TASK
Across the listing that follows, establish how many lines contain the string "orange" and provide that number by itself.

MATERIAL FOR THIS EXERCISE
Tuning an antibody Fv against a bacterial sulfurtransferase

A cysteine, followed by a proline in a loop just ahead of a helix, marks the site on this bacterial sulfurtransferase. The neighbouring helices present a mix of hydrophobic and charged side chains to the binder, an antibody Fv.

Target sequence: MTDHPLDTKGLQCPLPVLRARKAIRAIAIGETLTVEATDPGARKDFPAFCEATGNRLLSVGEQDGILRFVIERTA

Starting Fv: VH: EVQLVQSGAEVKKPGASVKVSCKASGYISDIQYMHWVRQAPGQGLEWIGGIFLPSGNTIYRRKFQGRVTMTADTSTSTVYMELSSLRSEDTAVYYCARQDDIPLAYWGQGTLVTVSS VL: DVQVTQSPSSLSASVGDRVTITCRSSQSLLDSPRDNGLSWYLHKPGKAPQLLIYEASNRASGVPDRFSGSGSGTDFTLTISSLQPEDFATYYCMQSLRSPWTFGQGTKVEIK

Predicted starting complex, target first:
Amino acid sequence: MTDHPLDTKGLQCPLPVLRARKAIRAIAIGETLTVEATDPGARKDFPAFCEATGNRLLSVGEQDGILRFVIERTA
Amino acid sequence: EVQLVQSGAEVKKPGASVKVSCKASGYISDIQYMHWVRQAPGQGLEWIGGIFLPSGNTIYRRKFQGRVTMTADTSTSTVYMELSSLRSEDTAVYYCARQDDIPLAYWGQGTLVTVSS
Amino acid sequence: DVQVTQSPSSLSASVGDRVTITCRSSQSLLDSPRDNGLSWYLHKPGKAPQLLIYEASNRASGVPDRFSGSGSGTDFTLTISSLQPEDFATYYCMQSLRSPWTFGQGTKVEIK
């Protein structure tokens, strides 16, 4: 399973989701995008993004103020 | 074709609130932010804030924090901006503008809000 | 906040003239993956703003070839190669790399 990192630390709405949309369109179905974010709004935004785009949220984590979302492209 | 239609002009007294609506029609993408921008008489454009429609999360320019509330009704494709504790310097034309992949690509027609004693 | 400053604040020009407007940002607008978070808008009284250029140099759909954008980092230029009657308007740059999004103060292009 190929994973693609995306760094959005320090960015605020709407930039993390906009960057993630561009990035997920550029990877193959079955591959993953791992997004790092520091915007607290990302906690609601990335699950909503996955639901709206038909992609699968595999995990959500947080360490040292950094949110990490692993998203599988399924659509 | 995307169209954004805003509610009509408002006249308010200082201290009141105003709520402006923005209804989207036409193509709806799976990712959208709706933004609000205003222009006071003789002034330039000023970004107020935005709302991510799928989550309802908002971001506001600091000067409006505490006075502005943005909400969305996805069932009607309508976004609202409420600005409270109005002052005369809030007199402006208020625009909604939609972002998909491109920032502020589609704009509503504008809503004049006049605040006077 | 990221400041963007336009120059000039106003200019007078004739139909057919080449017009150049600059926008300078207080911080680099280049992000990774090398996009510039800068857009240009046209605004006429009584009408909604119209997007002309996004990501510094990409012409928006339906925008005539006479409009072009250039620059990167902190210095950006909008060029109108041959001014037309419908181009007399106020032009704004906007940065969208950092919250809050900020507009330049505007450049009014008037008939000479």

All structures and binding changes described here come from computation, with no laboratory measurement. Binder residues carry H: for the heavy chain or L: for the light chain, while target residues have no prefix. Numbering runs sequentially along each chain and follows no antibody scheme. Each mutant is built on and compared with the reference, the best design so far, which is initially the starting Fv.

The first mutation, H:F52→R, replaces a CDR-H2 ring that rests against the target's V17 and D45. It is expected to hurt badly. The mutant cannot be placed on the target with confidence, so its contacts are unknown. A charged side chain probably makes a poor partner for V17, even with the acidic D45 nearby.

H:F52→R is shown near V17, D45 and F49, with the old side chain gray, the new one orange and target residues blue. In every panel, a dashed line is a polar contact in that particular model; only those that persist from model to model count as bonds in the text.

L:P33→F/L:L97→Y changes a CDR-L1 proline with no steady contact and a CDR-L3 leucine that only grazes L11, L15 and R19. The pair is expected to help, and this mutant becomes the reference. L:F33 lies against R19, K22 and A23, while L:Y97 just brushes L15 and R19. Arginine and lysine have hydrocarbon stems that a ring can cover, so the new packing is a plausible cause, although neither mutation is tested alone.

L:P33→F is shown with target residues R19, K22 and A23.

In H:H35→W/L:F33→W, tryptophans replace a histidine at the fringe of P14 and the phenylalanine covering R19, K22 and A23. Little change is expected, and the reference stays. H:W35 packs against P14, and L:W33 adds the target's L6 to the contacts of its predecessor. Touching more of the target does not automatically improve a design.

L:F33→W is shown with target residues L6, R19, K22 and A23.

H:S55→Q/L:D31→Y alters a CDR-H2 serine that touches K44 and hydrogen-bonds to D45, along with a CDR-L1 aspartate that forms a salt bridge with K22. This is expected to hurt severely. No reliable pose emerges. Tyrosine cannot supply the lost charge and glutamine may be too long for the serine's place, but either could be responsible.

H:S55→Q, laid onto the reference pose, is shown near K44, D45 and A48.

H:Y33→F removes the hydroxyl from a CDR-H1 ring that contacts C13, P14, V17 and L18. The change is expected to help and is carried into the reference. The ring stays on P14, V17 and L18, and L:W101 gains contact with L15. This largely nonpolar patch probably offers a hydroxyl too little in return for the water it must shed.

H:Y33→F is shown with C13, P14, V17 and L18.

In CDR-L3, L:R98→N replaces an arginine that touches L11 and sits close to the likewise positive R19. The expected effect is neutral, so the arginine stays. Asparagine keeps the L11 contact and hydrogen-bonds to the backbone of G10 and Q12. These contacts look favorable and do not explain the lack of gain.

==

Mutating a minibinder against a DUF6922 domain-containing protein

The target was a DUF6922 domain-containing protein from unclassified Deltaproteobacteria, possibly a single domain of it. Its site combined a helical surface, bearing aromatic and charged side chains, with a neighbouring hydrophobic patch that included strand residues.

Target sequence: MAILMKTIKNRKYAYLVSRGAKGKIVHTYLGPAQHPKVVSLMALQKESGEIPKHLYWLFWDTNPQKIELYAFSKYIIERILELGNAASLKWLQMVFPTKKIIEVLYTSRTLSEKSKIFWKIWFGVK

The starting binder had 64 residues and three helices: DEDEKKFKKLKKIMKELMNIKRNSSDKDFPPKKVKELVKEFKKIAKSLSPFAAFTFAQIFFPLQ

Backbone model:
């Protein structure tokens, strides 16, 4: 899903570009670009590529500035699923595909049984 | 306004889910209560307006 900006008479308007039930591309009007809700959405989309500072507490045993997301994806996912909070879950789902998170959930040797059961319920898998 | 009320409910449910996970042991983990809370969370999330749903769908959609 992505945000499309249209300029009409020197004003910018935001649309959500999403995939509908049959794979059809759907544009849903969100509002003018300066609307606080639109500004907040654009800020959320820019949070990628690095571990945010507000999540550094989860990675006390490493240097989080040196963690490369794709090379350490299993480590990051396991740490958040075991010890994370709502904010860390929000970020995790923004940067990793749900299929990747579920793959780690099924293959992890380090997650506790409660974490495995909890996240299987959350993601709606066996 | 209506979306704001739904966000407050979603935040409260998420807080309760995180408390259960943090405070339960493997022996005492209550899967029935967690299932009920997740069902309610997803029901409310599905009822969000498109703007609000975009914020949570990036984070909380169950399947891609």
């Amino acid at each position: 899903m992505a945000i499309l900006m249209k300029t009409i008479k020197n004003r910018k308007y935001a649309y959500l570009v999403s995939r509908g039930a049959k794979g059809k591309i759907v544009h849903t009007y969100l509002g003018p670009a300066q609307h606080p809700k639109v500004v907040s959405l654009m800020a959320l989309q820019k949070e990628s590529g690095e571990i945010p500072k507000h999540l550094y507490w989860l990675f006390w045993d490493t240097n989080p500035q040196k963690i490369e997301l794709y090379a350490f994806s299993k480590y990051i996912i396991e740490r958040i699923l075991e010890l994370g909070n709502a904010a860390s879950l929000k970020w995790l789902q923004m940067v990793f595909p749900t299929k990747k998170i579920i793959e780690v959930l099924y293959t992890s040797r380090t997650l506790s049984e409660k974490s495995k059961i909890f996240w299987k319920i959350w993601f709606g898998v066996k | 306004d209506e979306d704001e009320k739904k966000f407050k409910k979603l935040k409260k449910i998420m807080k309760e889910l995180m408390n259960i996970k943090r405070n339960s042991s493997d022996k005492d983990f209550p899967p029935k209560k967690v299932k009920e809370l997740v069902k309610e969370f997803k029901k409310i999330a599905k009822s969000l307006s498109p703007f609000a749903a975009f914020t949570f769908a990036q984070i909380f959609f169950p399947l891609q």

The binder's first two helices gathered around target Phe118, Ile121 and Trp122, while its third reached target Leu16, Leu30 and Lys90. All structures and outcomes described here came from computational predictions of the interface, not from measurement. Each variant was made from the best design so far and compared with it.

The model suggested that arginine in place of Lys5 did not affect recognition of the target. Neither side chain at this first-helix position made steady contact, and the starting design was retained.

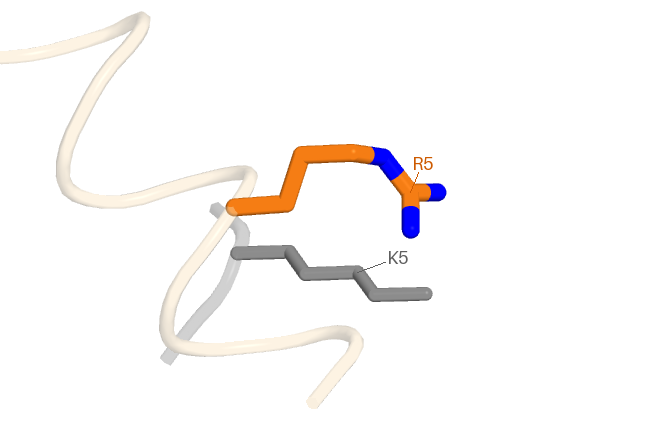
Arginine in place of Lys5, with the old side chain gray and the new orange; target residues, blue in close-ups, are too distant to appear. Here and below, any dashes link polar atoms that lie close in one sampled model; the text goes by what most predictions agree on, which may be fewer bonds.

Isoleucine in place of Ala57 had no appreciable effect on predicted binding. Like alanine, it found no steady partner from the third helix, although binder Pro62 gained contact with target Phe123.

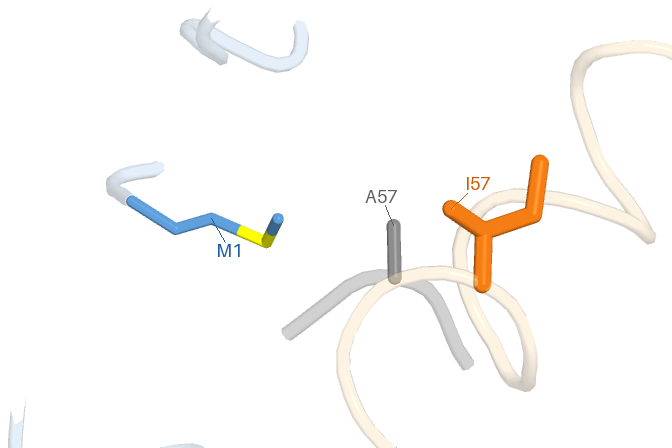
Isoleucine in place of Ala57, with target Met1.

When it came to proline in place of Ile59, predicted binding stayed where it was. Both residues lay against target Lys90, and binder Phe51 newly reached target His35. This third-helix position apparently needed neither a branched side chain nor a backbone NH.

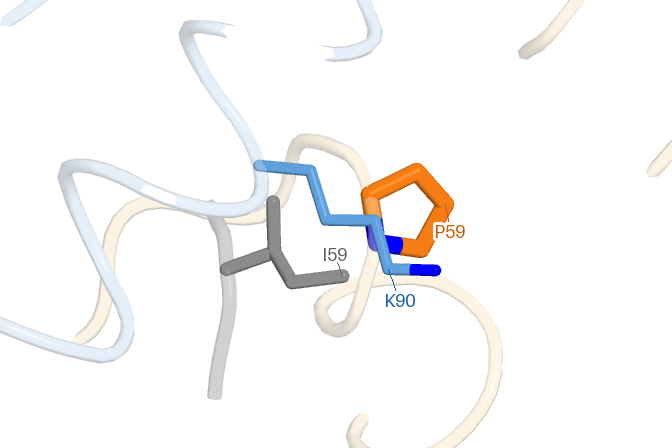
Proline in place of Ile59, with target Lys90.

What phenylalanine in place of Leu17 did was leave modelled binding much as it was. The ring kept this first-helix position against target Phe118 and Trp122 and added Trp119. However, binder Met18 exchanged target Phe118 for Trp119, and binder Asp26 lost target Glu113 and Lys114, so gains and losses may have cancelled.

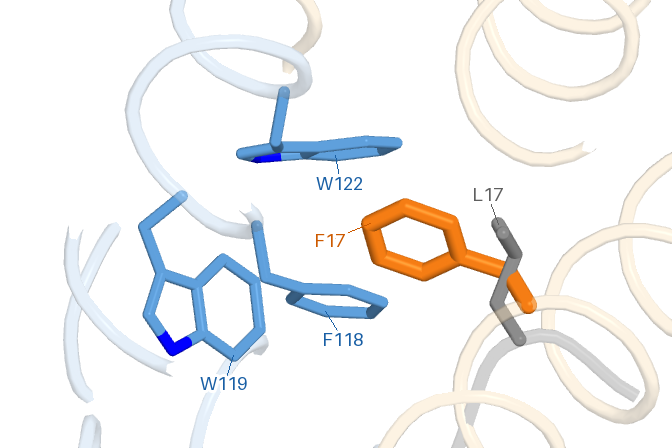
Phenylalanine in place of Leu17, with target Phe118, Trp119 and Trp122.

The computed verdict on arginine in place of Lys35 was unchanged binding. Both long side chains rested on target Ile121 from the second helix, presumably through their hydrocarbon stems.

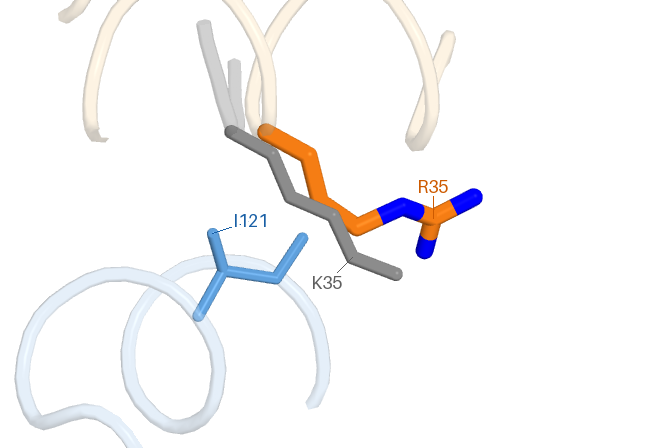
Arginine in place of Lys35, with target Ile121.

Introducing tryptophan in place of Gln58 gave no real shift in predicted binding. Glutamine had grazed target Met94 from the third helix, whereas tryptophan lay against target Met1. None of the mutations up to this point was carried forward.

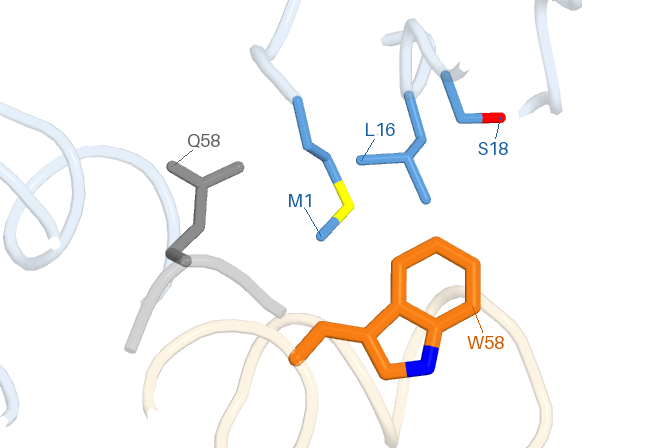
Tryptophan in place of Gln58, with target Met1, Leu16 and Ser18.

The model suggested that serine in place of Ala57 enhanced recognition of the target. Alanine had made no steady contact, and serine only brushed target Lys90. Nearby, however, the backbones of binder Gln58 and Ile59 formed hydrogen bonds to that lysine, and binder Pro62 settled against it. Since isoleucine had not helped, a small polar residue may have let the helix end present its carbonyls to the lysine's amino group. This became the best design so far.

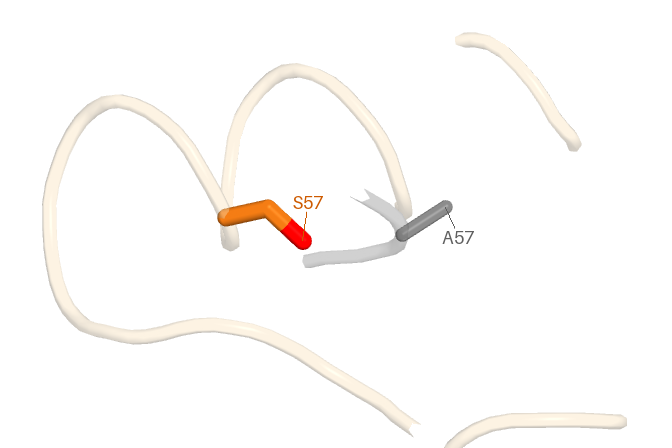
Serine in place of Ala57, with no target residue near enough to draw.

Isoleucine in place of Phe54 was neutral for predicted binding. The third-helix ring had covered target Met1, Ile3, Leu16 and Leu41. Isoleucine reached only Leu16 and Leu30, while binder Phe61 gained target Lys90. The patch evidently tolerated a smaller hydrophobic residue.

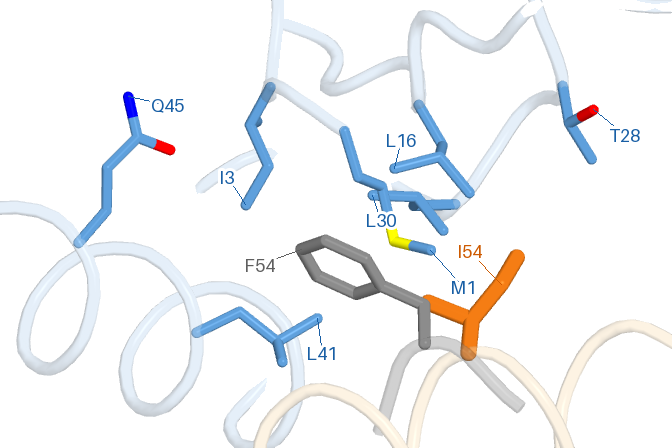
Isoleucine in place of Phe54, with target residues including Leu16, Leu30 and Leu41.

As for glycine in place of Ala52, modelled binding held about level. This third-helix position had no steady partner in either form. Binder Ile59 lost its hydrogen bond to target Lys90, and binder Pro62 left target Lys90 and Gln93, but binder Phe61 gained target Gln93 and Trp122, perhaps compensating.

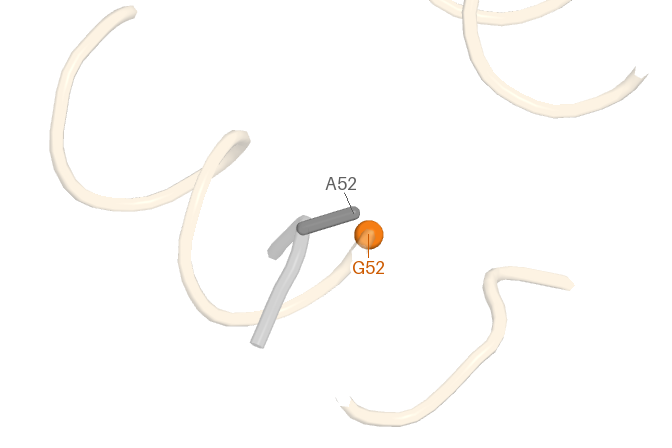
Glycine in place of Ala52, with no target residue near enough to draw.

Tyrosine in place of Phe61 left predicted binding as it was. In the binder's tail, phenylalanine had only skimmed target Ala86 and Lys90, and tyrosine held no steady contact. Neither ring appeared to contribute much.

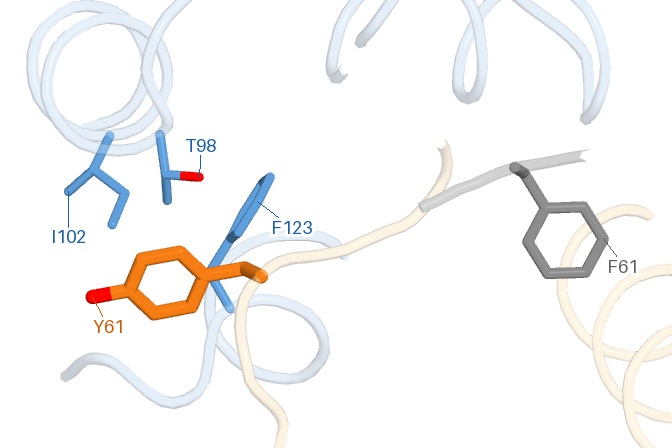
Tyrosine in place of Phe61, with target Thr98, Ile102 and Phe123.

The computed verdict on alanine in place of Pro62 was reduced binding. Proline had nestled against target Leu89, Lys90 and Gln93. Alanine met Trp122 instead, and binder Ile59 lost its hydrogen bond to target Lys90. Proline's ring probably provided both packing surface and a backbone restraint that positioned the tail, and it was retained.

RESPONSE
2